Overview:  An officer found D in an intoxicated condition, sitting in the driver’s seat of a car parked alongside the highway.  D claimed that a friend, not D, had been driving.  D was arrested and his claim of another driver was found to be false.  D was charged with obstructing an officer, OWI, and driving with a PAC, third offense.  He moved to dismiss the obstructing-an-officer charge; the motion was denied, and D appeals. 

Under Espinoza, a person’s denial of guilt when confronted by a police officer about an alleged crime cannot be a basis for an obstructing-an-officer charge.  Here, if D had merely denied driving while intoxicated, Espinoza would have protected him from an obstruction conviction.  However, D made more than a mere denial of his personal involvement in the crime; he provided the officer with false information relating to the crime, thus frustrating the police function, contrary to Wis. Stat. § 946.41 (2001-2002).  Identifying other people as possible suspects goes beyond the exculpatory denial exception to § 946.41. 

State v.
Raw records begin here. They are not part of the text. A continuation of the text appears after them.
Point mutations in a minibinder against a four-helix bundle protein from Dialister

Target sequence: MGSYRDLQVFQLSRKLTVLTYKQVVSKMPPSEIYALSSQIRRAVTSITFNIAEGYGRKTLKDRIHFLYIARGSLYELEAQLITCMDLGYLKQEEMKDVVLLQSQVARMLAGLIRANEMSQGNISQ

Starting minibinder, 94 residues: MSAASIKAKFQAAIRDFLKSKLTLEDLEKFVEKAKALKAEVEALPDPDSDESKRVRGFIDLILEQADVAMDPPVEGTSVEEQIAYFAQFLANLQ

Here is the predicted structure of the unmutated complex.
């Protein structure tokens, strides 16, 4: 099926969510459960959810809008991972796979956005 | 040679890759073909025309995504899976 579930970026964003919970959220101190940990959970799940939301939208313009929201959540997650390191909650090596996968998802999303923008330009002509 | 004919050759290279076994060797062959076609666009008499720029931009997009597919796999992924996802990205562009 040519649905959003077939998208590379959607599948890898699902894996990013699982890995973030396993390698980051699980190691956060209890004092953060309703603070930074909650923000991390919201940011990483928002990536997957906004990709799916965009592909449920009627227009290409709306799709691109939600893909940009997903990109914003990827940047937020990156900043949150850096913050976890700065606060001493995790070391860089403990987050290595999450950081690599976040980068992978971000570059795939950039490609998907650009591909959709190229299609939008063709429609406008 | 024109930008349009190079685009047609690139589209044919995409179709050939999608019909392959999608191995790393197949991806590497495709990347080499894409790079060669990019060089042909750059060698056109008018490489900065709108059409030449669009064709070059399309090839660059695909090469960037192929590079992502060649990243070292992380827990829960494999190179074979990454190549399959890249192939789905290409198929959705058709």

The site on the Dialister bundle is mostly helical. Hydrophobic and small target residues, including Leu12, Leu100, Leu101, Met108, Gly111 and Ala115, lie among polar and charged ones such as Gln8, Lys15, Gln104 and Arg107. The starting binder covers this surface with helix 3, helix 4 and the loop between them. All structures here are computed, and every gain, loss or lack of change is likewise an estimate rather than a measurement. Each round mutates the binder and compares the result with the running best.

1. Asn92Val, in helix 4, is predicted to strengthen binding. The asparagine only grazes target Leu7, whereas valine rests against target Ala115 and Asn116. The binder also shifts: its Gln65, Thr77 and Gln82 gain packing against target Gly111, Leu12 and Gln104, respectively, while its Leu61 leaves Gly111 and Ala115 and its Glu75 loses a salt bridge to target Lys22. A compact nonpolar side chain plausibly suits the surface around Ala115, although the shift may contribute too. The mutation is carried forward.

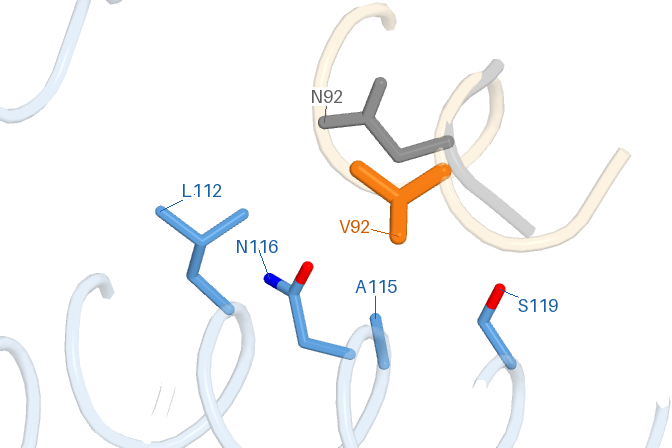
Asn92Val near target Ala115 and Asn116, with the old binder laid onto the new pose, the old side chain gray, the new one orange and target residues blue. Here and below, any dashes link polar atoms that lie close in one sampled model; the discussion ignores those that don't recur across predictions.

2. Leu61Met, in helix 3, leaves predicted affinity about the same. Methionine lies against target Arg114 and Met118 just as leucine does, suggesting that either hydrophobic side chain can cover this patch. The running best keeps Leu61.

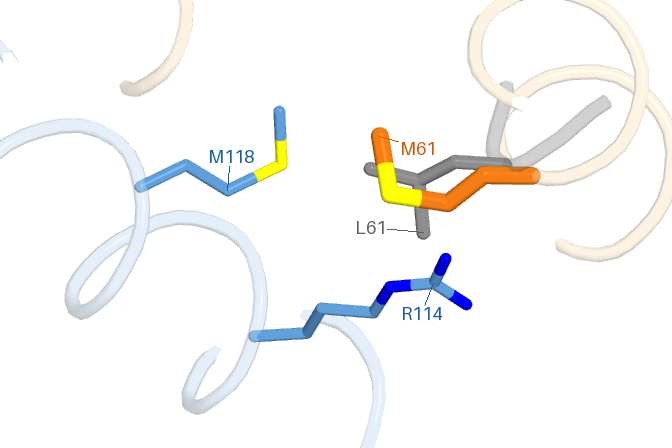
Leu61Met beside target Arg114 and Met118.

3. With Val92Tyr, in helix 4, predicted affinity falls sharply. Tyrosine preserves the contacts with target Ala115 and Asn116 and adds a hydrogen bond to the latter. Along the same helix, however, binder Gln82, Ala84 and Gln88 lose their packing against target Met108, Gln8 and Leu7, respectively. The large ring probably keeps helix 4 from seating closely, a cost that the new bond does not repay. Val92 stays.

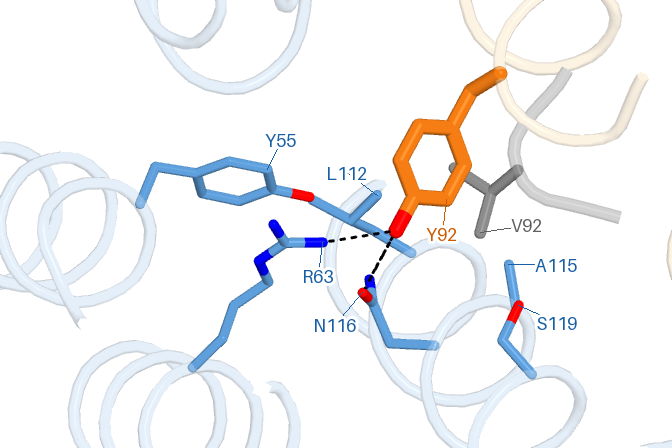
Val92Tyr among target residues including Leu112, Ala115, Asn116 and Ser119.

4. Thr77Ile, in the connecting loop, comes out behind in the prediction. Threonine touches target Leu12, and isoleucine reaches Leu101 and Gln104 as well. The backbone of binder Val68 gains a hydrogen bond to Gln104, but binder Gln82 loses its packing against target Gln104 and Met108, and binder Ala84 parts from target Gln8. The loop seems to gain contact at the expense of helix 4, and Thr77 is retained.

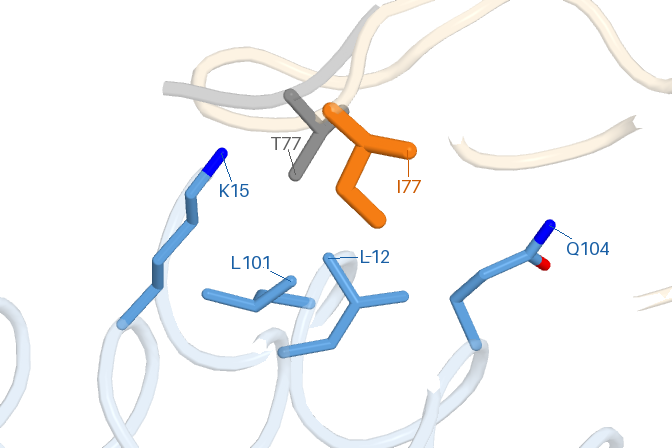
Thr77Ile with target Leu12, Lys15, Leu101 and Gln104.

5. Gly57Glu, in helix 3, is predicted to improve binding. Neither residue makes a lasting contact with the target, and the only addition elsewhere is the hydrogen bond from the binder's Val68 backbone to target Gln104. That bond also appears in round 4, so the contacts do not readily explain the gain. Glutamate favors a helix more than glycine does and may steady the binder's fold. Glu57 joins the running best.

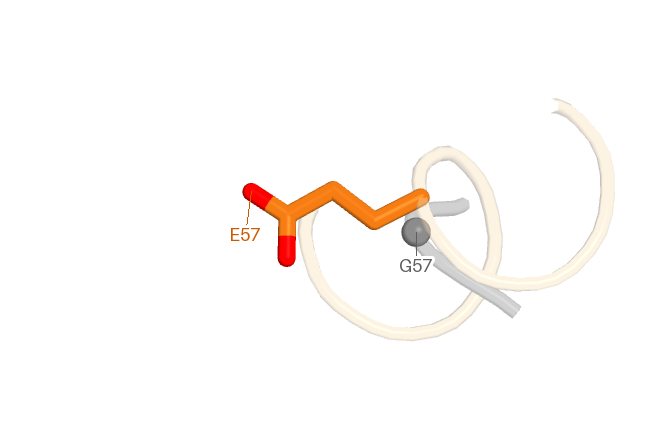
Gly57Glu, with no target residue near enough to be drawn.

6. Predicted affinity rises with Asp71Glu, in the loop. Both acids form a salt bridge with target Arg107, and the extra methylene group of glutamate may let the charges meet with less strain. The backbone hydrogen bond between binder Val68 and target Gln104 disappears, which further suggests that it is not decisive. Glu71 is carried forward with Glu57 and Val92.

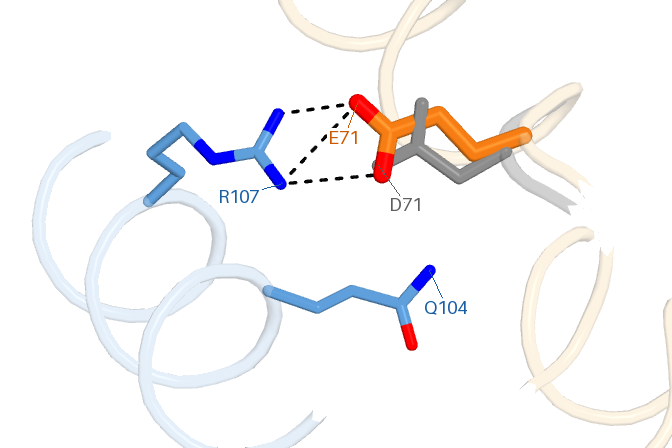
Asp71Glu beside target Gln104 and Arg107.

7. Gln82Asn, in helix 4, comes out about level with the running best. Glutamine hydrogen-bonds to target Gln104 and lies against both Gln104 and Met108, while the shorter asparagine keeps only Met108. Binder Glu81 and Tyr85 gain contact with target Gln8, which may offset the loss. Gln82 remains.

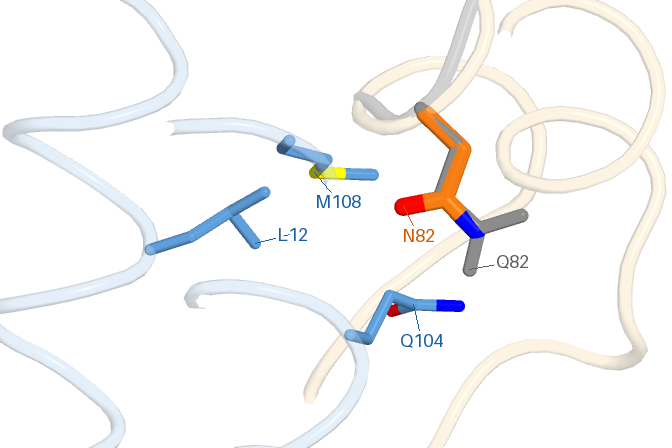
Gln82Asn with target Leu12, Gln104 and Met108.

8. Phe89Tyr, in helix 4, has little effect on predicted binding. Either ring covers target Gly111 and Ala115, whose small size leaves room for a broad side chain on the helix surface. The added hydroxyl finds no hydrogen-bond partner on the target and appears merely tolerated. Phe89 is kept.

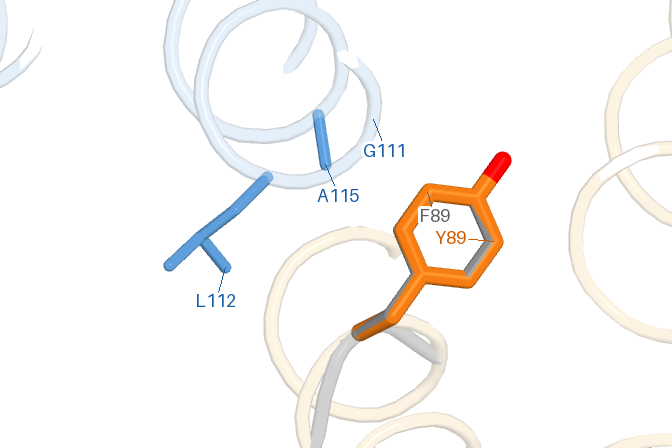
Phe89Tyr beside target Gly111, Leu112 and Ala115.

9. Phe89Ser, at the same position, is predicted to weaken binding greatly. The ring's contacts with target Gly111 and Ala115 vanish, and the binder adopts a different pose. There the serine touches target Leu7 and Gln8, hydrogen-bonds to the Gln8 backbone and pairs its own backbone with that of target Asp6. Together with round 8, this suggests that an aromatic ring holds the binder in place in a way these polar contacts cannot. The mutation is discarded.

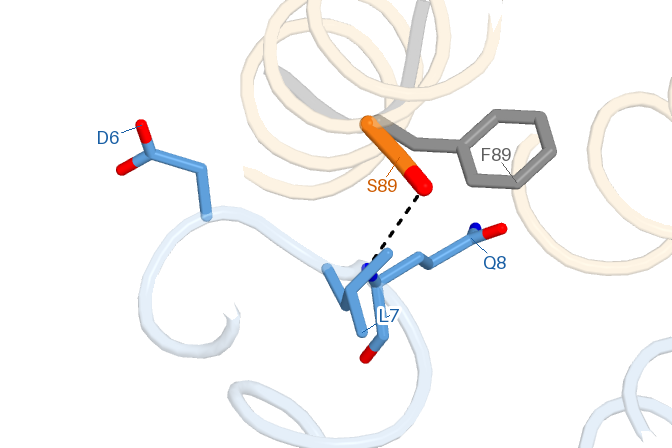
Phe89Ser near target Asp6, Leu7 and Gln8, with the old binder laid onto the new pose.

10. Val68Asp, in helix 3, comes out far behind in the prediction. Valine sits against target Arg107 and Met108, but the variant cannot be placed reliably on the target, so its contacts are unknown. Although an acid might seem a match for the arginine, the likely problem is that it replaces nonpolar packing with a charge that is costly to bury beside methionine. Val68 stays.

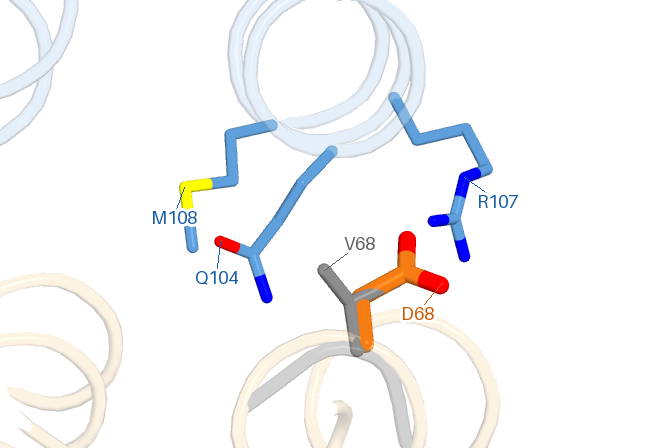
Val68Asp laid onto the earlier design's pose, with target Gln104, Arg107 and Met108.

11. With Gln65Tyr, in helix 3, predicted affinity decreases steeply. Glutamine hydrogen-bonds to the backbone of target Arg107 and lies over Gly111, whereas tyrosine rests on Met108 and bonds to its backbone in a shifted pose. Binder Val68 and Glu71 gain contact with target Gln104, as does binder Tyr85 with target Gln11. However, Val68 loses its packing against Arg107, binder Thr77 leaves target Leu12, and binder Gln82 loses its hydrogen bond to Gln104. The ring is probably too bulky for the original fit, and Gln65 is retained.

Begicevic
2004 WI App 57, 270 Wis. 2d 676, 678 N.W.2d 293
 

February 4, 2004

03-1223-CR

Holding:  When dealing with suspected drunk drivers that do not speak English, an officer must make an attempt to find a translator in order to explain a suspects rights prior to submitting to a breath test or blood alcohol test.

Overview:  The defendant appealed a circuit court decision which convicted him of a second offense of operating a vehicle with a prohibited alcohol concentration.  An officer observed the defendant's vehicle stopped in the middle of an intersection and pulled over to investigate.  Upon initial contact with the defendant, the officer immediately noticed a strong odor of intoxicants and that the defendant's eyes were glassy and bloodshot.  The officer asked the defendnat to get out of his car so that she could administer the field sobriety tests.  The defendant asked the officer if she spoke German, but the officer felt she could administer the sobriety tests despite the language barier.  After having difficulty with performing the tests, the officer asked the defendant to submit to a PBT.  While at the station, an officer that spoke broken German attempted to communicate the situation to the defendant and tried to read the Informing the Accused form to the defendant.  Neither officers attempted to obtain an adequate interpreter.  The court of appeals felt that although the window for obtaining a sample from a defendant is a short one, it is unreasonable for the officer not to locate a translator when dealing with an individual that does not speak English.  The court remanded the case to the circuit court where the defendant could pursue an order prohibiting the automatic admissibility of the blood test results.